В Париже Ван Гога начала преследовать горчайшая мысль, больше его уже не покидавшая: современный художник обречен на изоляцию от «настоящей жизни».
Раньше, как бы тяжко ни приходилось Ван Гогу, у него не возникало сомнений в том, что жизнь художника со всеми ее бедами, пусть даже одиночеством, — это и есть настоящая жизнь: через нее осуществляется общение и приобщение, ведется великий диалог, открываются глаза людям на то, чего они не видели, возбуждаются думы о том, о чем они не думали.
Но если все это — иллюзия «часового на забытом посту», если «всякая идея… о том, чтобы пробудить в нас самих или в других добрые мысли и чувства, кажется нам чистейшей утопией» (п. В-13), то остается «играть в бисер» как можно искуснее, получая от этого грустное самоудовлетворение. Мы находим немало размышлений в этом духе во французских письмах Ван Гога. Однако всегда в них чувствуется некое внутреннее несогласие, подспудная полемика с самим собой, потаенные поиски «сверхзадачи». Ван Гог был не из тех людей, кто может успокоиться на приятно печальном скепсисе.

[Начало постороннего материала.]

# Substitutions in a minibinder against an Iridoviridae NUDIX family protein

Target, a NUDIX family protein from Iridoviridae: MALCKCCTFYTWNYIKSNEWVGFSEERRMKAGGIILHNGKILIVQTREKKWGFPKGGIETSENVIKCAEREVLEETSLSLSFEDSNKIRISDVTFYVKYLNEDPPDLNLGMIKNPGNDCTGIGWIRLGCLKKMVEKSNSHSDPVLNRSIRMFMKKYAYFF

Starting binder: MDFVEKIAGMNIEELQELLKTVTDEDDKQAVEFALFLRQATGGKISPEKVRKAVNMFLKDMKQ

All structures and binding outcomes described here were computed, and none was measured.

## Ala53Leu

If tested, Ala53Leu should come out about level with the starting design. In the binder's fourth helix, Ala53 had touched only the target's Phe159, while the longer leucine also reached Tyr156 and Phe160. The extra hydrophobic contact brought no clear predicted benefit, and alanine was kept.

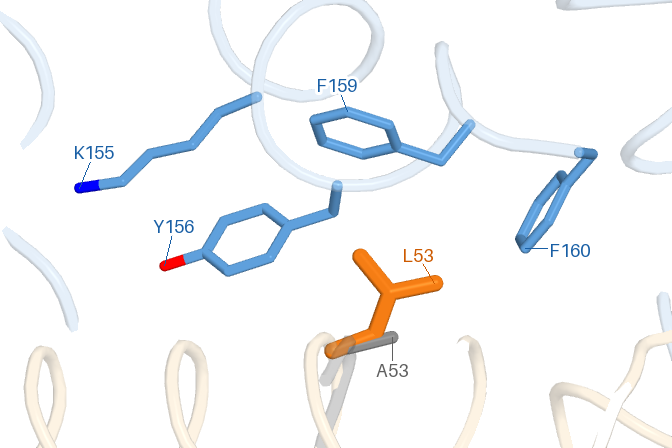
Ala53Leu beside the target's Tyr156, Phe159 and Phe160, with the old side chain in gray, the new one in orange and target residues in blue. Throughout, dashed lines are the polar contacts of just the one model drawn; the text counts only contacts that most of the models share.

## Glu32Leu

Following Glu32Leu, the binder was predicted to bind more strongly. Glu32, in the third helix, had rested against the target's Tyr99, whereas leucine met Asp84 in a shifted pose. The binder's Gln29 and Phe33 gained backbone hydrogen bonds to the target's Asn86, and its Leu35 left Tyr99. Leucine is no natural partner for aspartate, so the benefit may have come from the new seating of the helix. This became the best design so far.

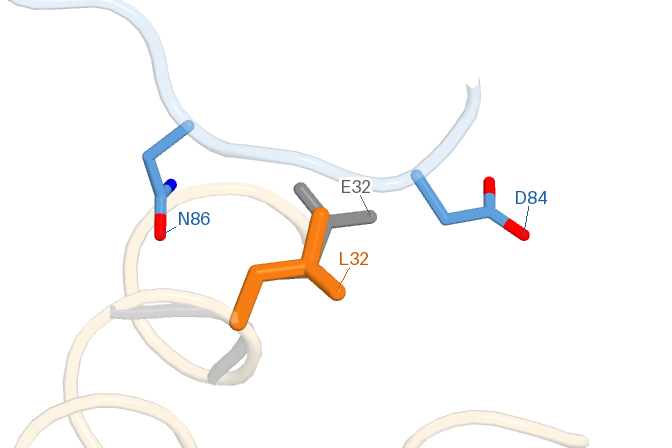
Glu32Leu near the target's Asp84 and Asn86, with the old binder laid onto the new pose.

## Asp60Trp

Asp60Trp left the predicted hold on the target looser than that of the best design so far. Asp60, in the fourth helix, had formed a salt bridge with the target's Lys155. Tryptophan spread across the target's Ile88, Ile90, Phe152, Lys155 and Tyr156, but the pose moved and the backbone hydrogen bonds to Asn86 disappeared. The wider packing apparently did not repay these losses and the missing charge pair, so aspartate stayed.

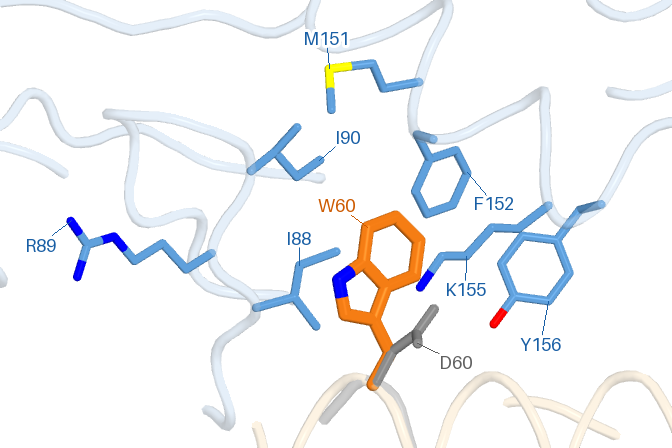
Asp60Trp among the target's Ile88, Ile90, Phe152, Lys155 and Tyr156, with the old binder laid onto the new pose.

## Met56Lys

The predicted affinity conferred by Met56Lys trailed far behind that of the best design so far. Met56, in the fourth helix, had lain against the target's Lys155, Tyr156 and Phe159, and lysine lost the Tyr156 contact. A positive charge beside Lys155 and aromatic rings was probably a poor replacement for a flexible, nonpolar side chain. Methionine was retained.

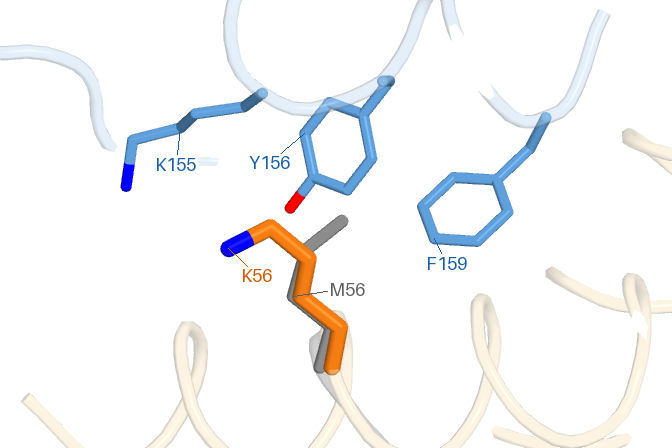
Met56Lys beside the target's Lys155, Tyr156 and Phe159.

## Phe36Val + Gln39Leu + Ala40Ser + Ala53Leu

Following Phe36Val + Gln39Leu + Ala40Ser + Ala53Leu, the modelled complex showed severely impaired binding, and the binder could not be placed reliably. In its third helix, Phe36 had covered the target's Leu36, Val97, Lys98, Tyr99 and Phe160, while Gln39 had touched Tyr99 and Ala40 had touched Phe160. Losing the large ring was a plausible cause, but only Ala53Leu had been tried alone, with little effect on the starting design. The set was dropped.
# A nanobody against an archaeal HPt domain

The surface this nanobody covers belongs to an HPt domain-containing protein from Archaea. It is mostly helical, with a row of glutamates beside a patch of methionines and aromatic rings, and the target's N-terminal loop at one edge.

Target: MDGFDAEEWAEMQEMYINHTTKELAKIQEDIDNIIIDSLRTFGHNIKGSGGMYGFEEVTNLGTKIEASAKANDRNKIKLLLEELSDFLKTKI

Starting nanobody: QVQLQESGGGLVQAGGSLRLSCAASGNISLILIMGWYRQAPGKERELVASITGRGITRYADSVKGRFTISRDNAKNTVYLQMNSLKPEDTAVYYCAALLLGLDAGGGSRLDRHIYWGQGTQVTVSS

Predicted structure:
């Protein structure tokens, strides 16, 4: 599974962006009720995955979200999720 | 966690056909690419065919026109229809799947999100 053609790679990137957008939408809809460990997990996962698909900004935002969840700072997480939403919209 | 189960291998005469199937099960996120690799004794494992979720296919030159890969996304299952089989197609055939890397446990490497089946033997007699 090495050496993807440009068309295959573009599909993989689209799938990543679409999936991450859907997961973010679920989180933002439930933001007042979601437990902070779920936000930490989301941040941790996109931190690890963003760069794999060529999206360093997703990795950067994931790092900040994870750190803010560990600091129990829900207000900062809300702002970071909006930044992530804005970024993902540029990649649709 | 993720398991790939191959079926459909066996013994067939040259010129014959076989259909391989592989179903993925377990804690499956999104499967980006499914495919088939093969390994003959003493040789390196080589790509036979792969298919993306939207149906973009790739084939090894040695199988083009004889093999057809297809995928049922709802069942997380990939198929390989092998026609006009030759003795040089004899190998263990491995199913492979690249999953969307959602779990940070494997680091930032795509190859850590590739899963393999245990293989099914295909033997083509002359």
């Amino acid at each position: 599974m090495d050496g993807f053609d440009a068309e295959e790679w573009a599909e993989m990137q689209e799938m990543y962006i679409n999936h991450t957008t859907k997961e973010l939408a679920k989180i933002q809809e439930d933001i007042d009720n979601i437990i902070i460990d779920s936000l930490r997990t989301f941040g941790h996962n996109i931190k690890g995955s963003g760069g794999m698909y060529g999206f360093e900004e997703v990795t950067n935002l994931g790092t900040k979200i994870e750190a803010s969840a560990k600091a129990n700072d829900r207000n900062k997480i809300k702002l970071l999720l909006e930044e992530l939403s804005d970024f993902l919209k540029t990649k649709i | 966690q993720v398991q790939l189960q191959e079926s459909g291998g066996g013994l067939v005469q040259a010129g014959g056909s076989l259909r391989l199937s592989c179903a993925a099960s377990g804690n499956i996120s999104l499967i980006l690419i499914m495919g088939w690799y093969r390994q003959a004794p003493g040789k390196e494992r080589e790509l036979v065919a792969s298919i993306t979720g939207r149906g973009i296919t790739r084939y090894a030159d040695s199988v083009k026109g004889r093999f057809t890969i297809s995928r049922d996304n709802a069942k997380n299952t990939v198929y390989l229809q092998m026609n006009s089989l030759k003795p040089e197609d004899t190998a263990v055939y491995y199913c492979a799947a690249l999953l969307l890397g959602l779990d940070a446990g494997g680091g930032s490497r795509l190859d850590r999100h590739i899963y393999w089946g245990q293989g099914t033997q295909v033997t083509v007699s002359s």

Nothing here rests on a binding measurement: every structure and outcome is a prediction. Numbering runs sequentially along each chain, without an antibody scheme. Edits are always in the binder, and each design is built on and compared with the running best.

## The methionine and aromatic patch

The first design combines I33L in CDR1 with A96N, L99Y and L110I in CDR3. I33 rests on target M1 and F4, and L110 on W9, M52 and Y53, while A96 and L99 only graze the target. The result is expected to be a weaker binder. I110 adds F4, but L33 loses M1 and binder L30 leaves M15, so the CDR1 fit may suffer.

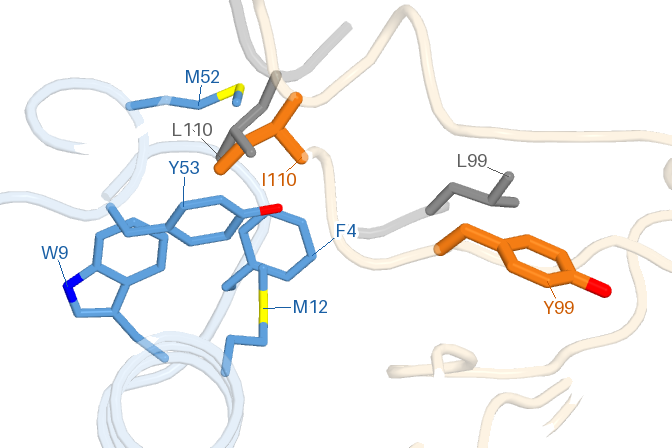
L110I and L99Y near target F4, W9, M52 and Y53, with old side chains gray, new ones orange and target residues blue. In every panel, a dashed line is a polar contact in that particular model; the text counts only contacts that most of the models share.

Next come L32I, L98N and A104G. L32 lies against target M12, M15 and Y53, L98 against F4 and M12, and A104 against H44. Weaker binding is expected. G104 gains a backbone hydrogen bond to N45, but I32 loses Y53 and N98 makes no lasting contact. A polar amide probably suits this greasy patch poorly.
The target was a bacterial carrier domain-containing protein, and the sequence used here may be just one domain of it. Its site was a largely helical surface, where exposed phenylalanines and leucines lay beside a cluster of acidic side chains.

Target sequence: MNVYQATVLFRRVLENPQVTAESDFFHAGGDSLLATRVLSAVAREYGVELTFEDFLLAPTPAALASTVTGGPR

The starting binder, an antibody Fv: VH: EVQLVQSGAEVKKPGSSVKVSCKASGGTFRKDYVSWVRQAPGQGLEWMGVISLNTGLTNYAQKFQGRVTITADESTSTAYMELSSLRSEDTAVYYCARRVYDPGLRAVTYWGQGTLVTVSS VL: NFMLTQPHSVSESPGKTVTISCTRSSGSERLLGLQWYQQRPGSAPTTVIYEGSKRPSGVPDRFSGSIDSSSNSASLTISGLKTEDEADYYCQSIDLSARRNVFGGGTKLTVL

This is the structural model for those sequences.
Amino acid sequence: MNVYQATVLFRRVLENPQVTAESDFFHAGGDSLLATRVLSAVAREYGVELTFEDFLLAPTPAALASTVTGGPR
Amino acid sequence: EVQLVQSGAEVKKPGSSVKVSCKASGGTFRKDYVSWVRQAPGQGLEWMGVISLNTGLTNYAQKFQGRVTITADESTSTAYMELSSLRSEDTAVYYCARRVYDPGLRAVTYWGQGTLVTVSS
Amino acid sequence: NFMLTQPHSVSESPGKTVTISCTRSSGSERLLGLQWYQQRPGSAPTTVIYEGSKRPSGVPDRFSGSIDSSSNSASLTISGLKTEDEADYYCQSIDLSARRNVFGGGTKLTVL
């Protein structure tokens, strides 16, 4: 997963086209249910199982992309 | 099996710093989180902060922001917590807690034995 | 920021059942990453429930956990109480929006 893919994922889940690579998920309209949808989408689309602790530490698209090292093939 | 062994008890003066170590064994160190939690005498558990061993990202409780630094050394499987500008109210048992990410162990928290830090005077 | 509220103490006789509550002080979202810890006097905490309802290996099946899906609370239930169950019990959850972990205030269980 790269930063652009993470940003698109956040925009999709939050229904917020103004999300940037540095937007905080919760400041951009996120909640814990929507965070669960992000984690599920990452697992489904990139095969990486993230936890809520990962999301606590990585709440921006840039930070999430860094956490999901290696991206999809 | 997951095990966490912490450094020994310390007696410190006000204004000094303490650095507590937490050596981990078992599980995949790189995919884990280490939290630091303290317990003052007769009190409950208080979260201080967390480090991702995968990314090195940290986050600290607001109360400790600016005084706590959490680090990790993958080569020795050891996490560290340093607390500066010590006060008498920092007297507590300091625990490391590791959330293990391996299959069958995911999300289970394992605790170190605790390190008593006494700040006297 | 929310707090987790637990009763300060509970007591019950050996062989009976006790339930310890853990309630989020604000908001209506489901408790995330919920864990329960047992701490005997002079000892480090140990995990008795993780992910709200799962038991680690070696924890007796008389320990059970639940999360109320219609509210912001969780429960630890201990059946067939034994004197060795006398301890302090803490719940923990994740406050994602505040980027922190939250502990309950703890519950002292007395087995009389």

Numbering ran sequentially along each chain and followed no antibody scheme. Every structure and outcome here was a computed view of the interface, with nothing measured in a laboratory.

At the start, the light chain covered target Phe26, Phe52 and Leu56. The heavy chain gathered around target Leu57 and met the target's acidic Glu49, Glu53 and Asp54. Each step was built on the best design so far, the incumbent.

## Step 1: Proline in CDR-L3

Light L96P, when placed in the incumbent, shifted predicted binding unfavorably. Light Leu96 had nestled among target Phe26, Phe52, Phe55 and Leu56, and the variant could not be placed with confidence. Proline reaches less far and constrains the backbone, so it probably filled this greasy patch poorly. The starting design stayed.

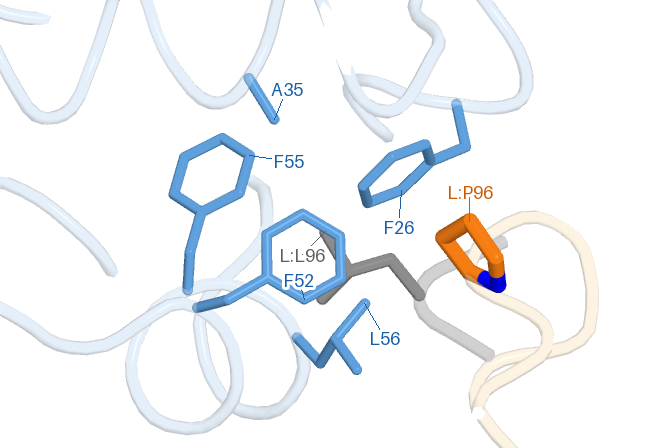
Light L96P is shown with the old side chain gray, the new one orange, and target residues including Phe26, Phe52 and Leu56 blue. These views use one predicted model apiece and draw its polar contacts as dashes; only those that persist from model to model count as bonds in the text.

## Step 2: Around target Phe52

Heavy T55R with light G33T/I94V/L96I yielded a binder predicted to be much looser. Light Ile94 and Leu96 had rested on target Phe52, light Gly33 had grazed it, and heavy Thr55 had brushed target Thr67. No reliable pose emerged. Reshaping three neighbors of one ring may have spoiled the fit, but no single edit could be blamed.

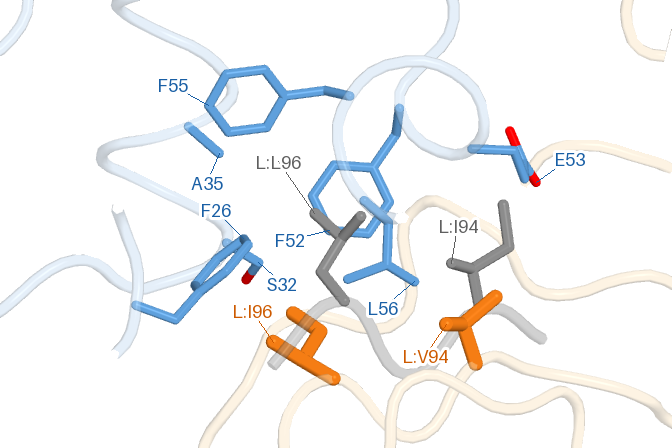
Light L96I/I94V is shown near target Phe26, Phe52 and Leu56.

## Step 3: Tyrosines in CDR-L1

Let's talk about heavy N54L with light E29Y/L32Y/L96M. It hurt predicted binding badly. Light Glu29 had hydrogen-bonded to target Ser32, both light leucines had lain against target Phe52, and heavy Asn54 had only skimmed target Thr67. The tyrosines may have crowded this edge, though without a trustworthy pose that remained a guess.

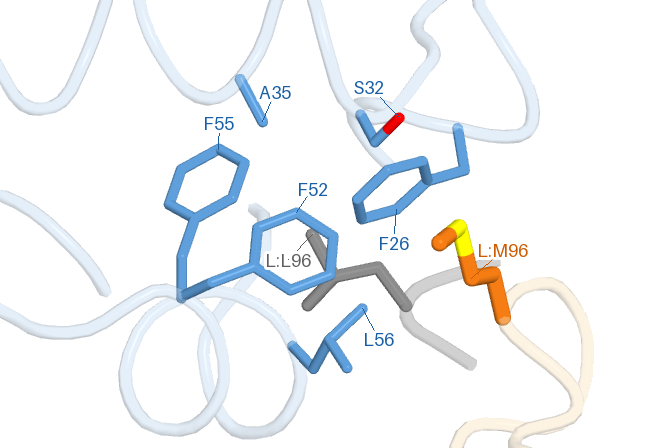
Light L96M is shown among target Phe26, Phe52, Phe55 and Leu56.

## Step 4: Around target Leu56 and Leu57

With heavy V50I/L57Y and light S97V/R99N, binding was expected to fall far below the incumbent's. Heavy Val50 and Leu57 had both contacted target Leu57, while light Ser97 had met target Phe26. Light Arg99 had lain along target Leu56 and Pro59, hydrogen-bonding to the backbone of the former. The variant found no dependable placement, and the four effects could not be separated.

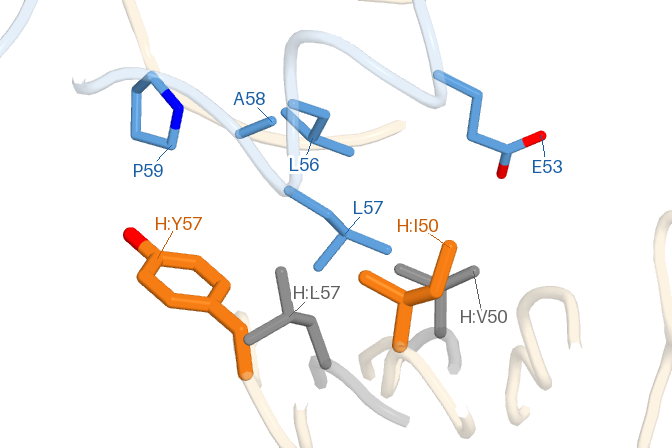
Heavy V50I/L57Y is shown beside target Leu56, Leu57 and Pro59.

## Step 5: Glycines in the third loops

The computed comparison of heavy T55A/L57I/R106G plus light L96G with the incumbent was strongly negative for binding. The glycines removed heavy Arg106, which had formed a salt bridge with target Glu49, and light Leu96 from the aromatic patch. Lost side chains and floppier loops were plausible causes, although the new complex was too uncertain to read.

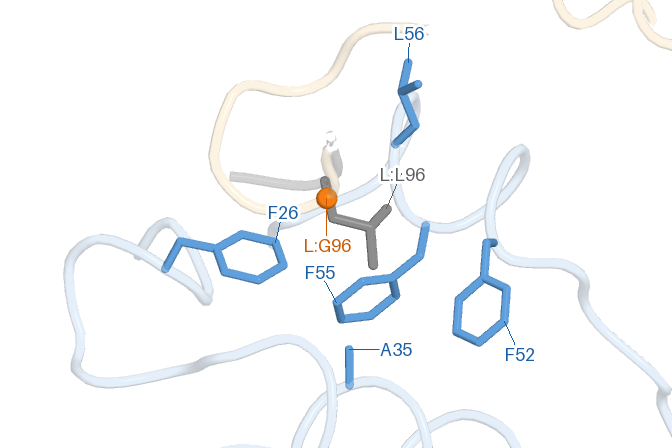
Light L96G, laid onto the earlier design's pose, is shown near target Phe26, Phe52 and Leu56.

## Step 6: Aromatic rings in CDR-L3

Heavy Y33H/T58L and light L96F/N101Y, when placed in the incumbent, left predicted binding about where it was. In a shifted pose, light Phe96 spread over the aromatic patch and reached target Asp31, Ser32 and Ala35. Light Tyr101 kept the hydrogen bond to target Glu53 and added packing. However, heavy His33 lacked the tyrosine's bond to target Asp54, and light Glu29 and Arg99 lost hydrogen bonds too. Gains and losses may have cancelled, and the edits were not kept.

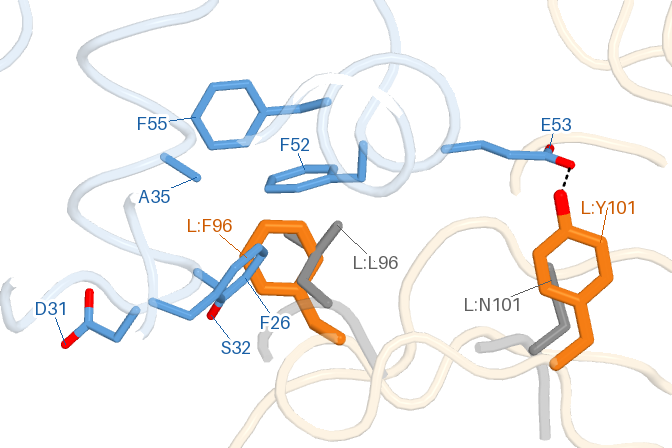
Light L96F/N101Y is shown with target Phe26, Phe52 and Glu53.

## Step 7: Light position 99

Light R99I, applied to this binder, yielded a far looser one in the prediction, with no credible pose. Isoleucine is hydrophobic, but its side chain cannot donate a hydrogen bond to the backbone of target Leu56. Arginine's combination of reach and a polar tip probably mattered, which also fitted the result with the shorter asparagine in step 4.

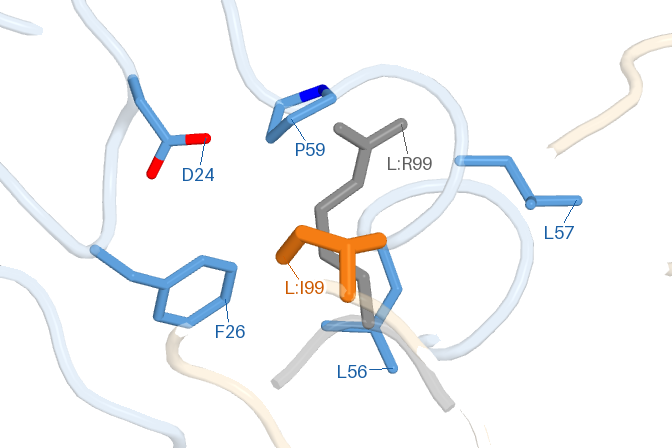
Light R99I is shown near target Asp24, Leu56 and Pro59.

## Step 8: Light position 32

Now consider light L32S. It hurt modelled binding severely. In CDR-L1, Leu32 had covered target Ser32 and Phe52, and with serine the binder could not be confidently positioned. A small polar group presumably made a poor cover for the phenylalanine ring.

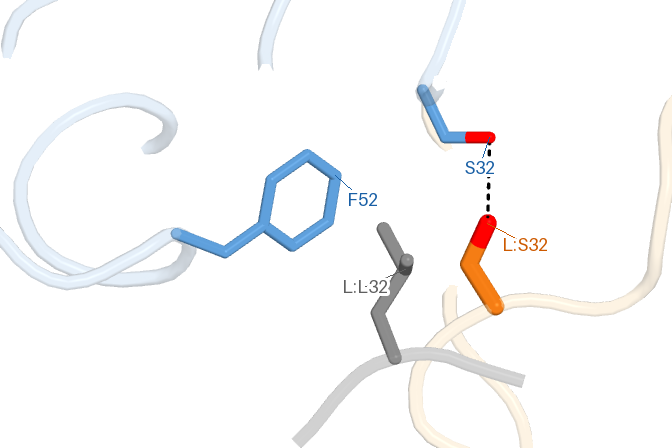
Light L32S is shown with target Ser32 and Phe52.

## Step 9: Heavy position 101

Если многие художники — современники Ван Гога — принимали ситуацию без особых надрывов, то для художника-проповедника, каким был по призванию Ван Гог, для кого не было «ничего более художественного, чем любить людей», она являлась источником нескончаемых терзаний.
Настойчиво звучащие в письмах сетования на удаленность от «настоящей жизни» иногда истолковываются критиками элементарно: будто бы под «настоящей жизнью» Ван Гог подразумевал семейную жизнь с женой и детьми, которая, дескать, Ван Гогу не удалась, и от этого он страдал. Забывают, что всякий раз Ван Гог говорил не только о себе, а о художниках вообще, хотя среди них преобладали люди женатые. Действительно, он не раз повторял: «Лучше творить живых людей из плоти и крови, чем из красок и камня», — это была одна из его развернутых метафор, которую не следует понимать слишком буквально. «Творить людей» для него именно значило: реально воздействовать на людей, почему он и называл «истинным художником» Христа (хотя Христос детей не рожал). Таким образом, «настоящая жизнь» никак не сводилась в понимании Ван Гога к семейному очагу.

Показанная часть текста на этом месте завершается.